Lateral restraint is a primary mechanism of geogrid base reinforcement contributing to the performance improvement of flexible pavements, and the interlocking between the geogrid and aggregate is responsible for stiffness enhancement in a zone formed around the geogrid. A novel application of bender elements is introduced: as shear wave transducers for quantifying local stiffness increase in the vicinity of a geogrid. Several triaxial test specimens of a dense-graded granite-type aggregate were prepared at two moisture contents for resilient modulus testing. Reinforced specimens also included a punched and drawn geogrid piece placed at specimen midheight.
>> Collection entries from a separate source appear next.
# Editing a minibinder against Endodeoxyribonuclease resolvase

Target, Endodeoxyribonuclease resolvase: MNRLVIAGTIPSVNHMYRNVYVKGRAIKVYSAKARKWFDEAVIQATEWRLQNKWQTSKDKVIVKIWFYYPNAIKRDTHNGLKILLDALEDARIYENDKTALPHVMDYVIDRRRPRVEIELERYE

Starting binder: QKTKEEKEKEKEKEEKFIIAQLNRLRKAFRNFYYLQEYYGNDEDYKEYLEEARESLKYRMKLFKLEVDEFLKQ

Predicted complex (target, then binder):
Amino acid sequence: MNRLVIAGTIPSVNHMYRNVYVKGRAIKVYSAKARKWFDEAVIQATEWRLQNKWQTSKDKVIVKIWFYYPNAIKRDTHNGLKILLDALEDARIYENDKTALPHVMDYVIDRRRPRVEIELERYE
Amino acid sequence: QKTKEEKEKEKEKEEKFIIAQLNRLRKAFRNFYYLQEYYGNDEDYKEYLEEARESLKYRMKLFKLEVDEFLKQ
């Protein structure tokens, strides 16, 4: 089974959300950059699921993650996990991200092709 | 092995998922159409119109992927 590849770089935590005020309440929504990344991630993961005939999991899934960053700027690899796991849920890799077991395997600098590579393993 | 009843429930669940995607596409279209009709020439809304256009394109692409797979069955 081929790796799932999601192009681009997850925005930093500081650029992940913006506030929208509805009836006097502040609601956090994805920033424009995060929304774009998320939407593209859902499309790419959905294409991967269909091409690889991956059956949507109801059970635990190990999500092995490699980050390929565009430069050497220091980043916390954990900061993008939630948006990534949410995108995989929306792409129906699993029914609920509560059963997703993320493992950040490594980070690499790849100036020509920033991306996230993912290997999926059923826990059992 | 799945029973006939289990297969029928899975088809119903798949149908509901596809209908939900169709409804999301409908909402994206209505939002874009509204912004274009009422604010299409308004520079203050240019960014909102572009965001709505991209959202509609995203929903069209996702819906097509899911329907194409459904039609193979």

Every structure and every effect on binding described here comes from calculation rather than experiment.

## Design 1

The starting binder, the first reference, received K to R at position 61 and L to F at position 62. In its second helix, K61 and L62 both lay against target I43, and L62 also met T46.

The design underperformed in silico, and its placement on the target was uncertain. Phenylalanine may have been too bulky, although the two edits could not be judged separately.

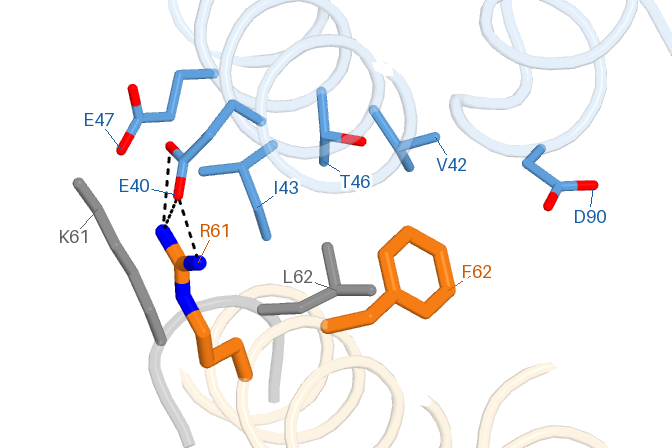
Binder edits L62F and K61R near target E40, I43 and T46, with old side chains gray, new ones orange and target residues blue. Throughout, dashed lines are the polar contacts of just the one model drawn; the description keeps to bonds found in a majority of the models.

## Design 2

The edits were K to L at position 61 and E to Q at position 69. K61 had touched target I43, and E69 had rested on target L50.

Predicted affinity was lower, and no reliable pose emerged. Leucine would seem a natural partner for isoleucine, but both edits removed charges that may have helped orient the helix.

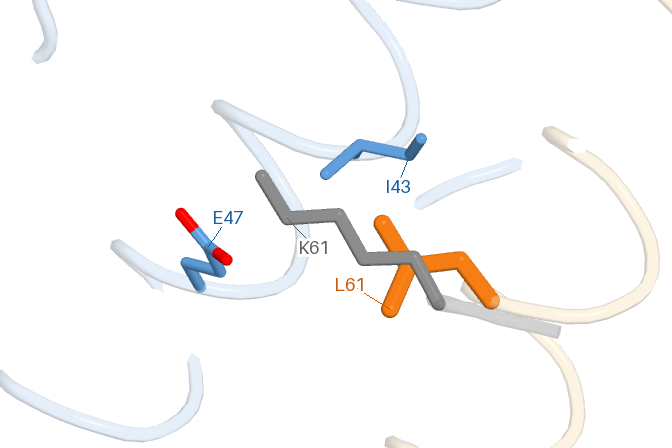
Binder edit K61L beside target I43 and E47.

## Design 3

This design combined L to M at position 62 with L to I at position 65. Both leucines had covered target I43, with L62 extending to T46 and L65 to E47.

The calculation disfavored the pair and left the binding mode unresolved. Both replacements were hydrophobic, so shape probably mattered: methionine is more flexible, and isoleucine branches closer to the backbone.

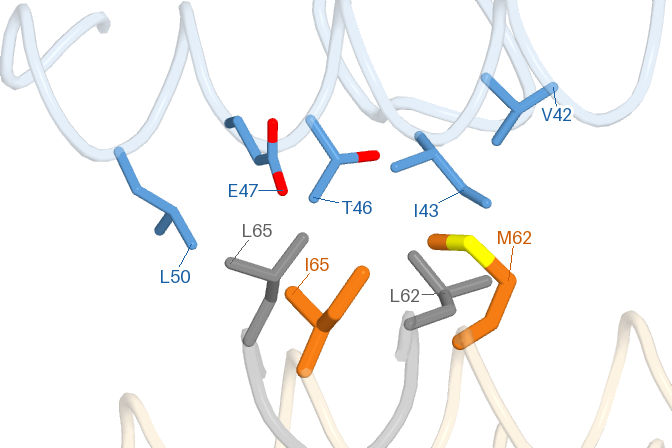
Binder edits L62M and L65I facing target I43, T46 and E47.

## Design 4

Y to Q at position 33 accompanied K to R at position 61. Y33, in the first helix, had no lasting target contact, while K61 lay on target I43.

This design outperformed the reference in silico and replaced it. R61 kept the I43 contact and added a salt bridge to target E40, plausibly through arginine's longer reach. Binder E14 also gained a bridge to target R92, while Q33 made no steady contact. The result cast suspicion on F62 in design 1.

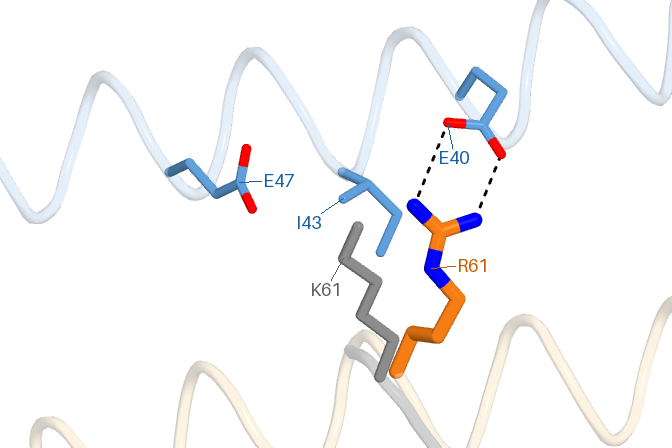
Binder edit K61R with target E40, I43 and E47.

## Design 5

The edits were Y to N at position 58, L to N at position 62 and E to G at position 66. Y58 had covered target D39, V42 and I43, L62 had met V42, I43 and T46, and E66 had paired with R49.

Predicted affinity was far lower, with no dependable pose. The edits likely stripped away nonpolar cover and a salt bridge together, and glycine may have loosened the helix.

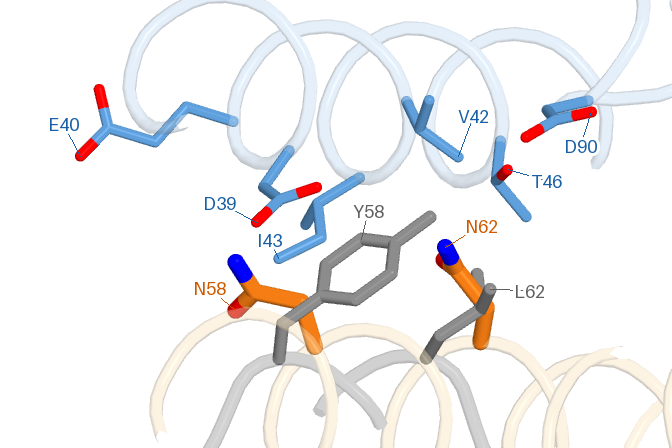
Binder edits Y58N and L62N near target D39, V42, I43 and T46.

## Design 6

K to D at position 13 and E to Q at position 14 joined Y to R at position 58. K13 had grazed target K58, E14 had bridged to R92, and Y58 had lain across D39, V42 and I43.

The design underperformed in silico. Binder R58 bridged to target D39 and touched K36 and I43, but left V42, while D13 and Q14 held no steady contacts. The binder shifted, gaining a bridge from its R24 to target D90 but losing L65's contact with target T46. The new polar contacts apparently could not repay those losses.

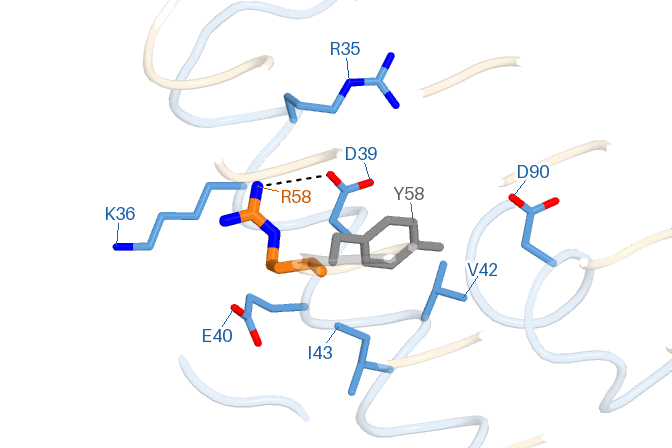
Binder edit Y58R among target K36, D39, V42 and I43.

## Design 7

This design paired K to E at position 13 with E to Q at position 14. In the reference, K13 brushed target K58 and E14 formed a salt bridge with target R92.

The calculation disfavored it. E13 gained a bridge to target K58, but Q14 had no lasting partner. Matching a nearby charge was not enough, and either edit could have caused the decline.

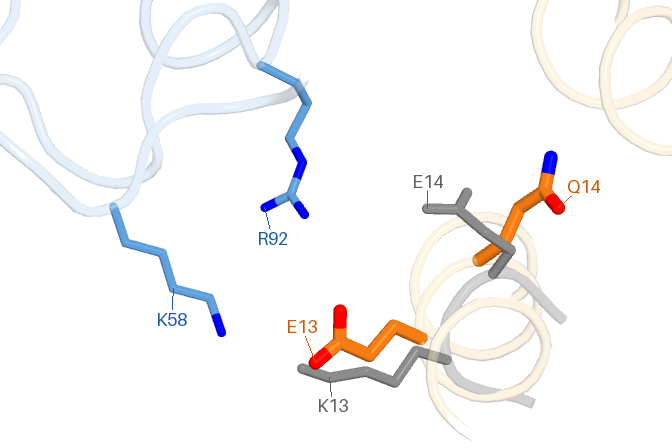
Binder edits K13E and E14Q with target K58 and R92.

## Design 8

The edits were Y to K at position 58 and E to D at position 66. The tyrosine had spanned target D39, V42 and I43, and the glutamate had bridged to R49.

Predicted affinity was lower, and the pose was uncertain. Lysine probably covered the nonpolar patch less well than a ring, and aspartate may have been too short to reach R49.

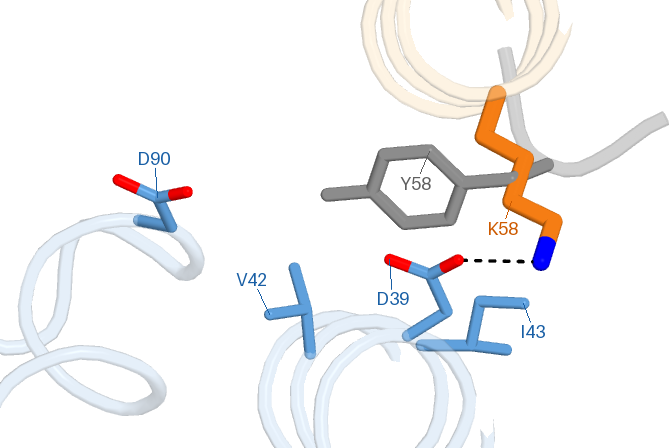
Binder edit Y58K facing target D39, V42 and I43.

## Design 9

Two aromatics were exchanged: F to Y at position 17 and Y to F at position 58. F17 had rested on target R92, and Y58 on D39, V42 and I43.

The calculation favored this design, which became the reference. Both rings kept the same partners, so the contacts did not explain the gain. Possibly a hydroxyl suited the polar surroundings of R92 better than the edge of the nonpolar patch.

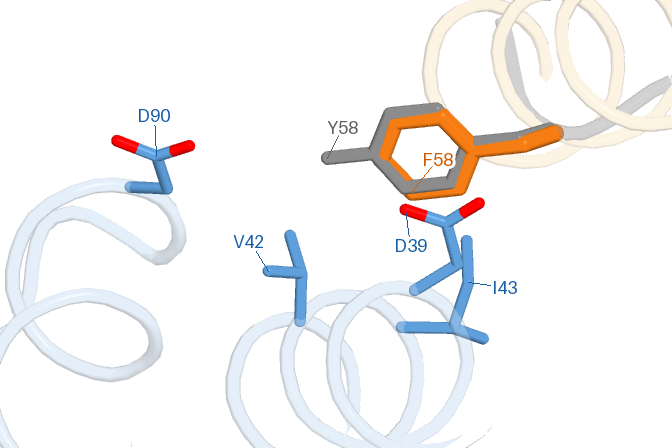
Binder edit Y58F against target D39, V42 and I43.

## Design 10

Two pairs of bender elements installed on the membrane at two heights enabled measurement of shear waves horizontally across the specimen. Shear wave velocities and axial resilient strains were recorded under the applied stress states. The test results show that the resilient modulus of the reinforced specimen was similar to that of the unreinforced one tested at the same moisture content. In contrast, the shear moduli obtained at midheight of the reinforced specimen were always greater than those obtained from the unreinforced specimen, indicating a local stiffness increase in the vicinity of the geogrid. In the reinforced specimens, the shear moduli obtained near the upper end were always less than those obtained from the specimen midheight. The small-strain shear modulus determination by bender elements was effective for evaluating the stiffness enhancement provided by geogrid–aggregate interlock.